While the mosquito has clearly adapted to be able to detect the odour and benefit from a meal of malaria-infected blood, the Durham University group experimented with our best-known master of following scents to see if it could sniff out a case of malaria. Even the human nose is impressive in its ability to differentiate smells —it is said that we can tell apart a trillion different smells. But unlike humans, whose senses, and intelligence, have evolved beyond the sense of smell, in most animals, smell is an important part of sensing the environment.
The nasal cavity of the dog consists of membrane that is packed with folds and its surface area is about that of human palm, some fifty times greater than the area in the human nose, which is about the size of a thumbprint. With tens of millions of more nerve endings than humans have, and an area in the brain dedicated to smell, forty times that of humans’, the dog’s nose is said to be a hundred thousand times more sensitive.
Police dogs and tracking dogs pick up scents of individual persons days after they have been at a place. As any dog owner would tell you, a dog never ceases to amaze by responding to known persons long before they come into view or earshot. It is clear that the dog can detect and differentiate vapours or molecules in the air even at vanishingly small concentrations.
The method used to train dogs is to repeatedly expose them to mixed stimuli, with reward when they react to selected stimuli. A simple example is of training a dog to respond to its name, or to follow commands like, “sit”, “stay” or “roll over”. Seemingly more complex tasks, like responding to the smell of gunpowder, or drugs, also take only the same extent of training. Hence, the widespread use of dogs to detect contraband at airports or the entry to places of high security.
The Durham experimenters used the same methods to train a pair of dogs, a Labrador- Golden Retriever cross called Lexi and a Labrador called Sally, to distinguish between the scent of children infected with malaria parasites and those who were uninfected. The trained dogs were then tested with the scent of a group of apparently healthy children from West Africa. Nylon socks used by 175 children, 30 of whom had been found to be infected with malaria were shipped from Africa to the UK to see if the dogs could identify malaria in the foot odour carried by the socks.
It was found that the dogs could correctly identify 21 of the 30 infected children and 130 of the 145 disease-free children. This is an impressive performance, for a first trial, of identifying the greatest part of the children in need of treatment and then, most of the children on whom no resources need be spent.

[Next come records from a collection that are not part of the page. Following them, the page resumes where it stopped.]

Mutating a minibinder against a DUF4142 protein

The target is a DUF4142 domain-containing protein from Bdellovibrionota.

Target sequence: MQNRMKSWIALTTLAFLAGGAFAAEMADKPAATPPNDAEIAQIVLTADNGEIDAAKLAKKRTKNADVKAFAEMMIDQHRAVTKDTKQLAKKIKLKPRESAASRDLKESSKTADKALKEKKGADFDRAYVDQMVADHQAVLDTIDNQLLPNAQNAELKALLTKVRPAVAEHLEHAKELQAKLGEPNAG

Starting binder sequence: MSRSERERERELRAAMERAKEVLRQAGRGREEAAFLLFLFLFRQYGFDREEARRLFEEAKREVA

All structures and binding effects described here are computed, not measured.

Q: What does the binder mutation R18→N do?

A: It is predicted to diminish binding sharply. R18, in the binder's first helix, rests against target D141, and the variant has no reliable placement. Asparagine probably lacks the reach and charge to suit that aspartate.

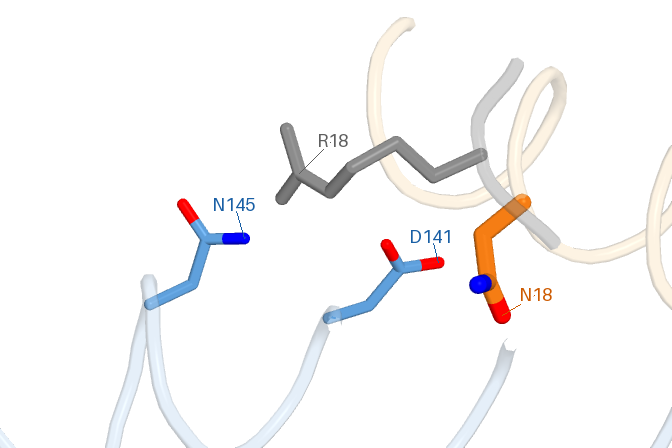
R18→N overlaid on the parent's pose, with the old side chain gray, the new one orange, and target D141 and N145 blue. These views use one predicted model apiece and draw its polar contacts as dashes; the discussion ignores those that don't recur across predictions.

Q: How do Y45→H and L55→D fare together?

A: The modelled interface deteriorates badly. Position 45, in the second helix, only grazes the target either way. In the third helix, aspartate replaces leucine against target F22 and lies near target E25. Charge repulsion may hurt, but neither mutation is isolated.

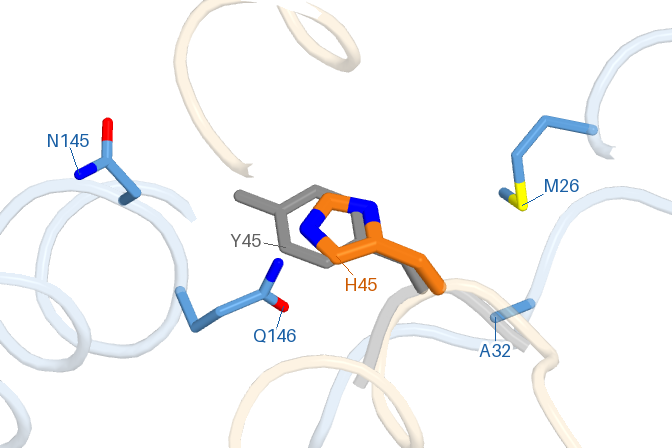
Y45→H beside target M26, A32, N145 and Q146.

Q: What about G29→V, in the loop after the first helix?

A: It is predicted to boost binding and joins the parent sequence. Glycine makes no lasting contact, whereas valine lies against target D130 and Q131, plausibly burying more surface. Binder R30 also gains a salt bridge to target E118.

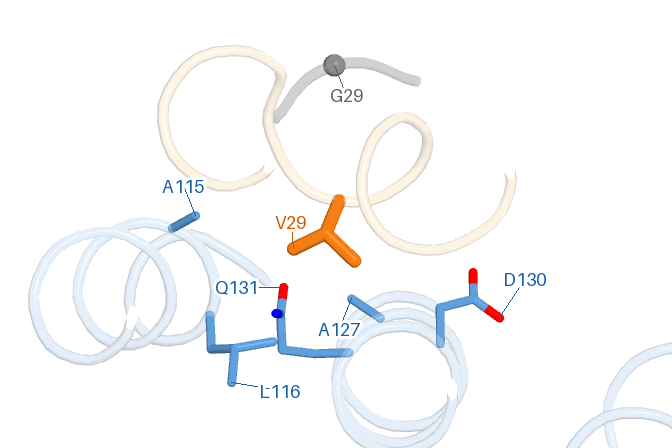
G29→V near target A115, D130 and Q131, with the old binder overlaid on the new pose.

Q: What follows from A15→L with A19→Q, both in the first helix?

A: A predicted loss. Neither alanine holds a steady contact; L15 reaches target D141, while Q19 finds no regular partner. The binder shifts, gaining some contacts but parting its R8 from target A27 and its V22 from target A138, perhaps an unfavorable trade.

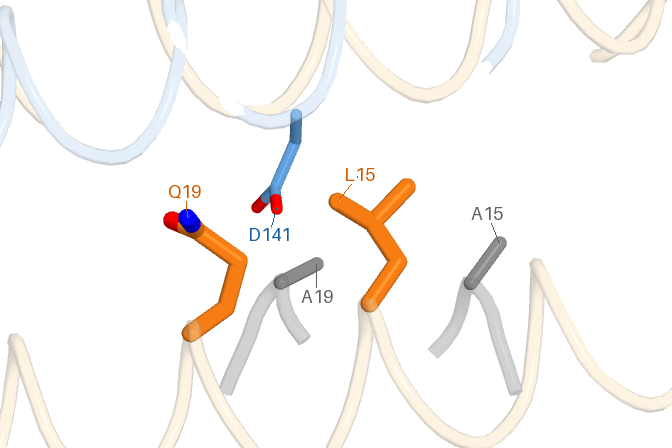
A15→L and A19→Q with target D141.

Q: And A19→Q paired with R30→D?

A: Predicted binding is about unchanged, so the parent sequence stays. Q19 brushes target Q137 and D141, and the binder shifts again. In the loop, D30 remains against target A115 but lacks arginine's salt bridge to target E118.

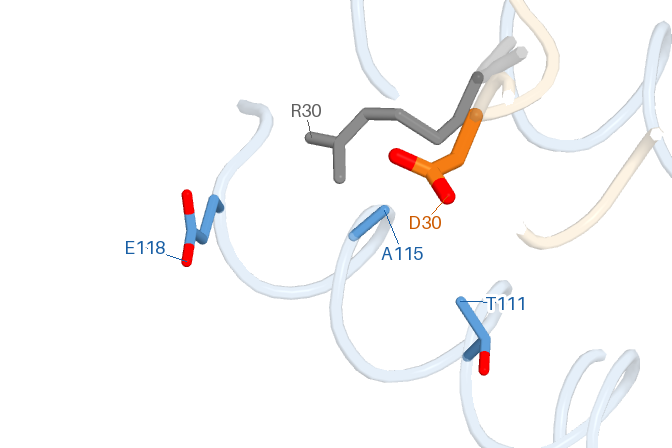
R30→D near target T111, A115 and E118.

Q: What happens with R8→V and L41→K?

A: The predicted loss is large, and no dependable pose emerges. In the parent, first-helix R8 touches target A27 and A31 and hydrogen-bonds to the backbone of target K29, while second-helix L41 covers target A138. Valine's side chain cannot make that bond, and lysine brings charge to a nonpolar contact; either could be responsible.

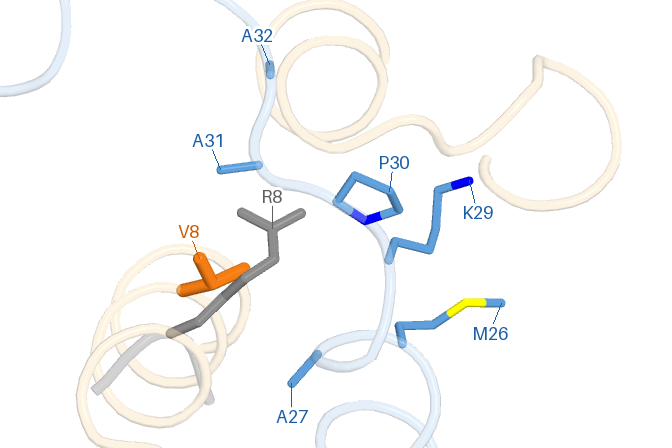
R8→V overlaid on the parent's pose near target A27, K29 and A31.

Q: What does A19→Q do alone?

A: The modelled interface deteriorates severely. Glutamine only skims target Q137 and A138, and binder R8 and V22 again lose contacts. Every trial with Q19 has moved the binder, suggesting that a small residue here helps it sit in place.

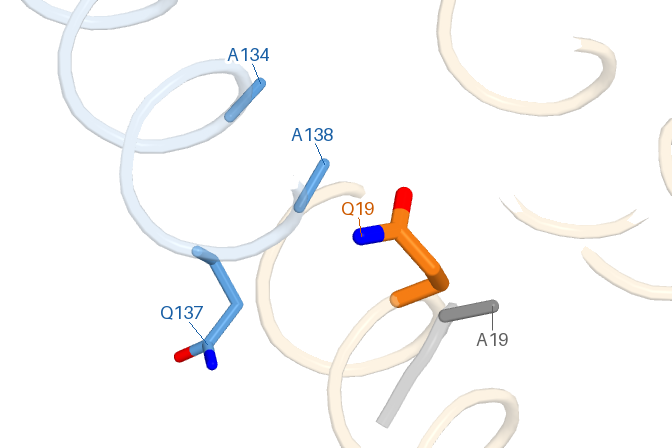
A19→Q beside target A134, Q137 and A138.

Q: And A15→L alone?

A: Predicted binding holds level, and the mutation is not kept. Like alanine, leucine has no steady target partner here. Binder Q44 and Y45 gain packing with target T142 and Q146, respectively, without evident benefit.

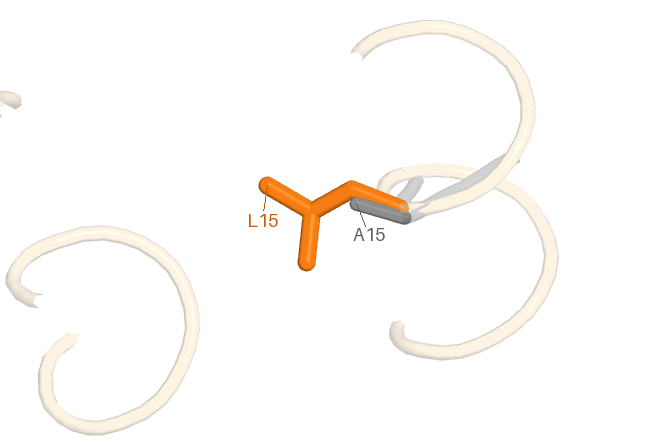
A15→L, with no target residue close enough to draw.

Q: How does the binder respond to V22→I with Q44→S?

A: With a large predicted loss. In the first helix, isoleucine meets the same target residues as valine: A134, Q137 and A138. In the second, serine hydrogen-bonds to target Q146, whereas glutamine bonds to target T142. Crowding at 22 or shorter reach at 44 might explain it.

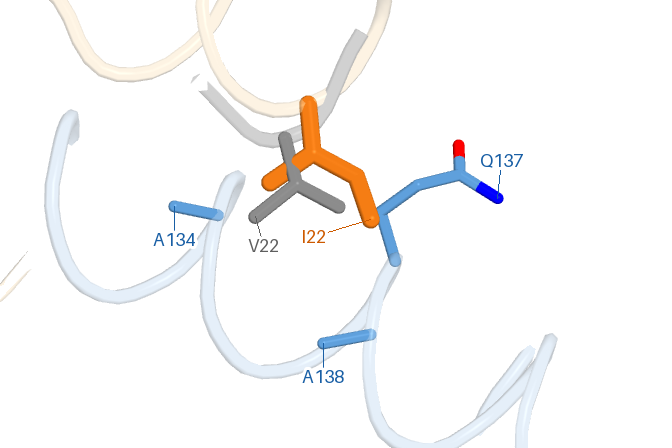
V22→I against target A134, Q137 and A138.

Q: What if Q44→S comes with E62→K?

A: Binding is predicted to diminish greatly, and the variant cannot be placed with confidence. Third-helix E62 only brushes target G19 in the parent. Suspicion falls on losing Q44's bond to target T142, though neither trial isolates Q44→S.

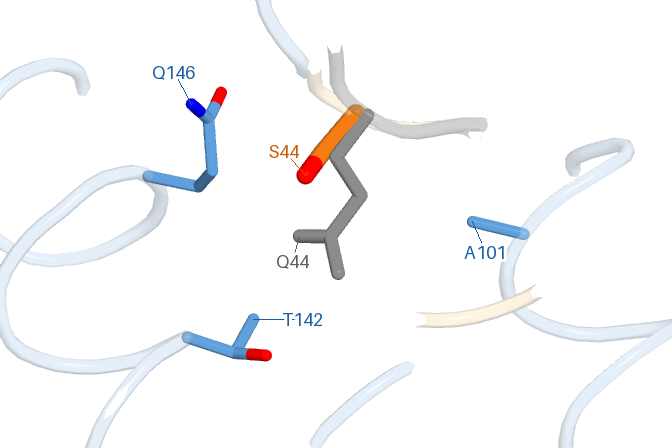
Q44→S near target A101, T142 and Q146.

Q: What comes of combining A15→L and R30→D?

Co-author Professor James Logan, head of the department of disease control, at the London School of Hygiene and Tropical Medicine, said, “Worryingly, our progress on the control of malaria has stalled in recent years, so we desperately need innovative new tools to help in the fight against it.” Co-author Claire Guest said, “This is the first time we have trained dogs to detect a parasite infection and we are delighted by these early results”, the press release says.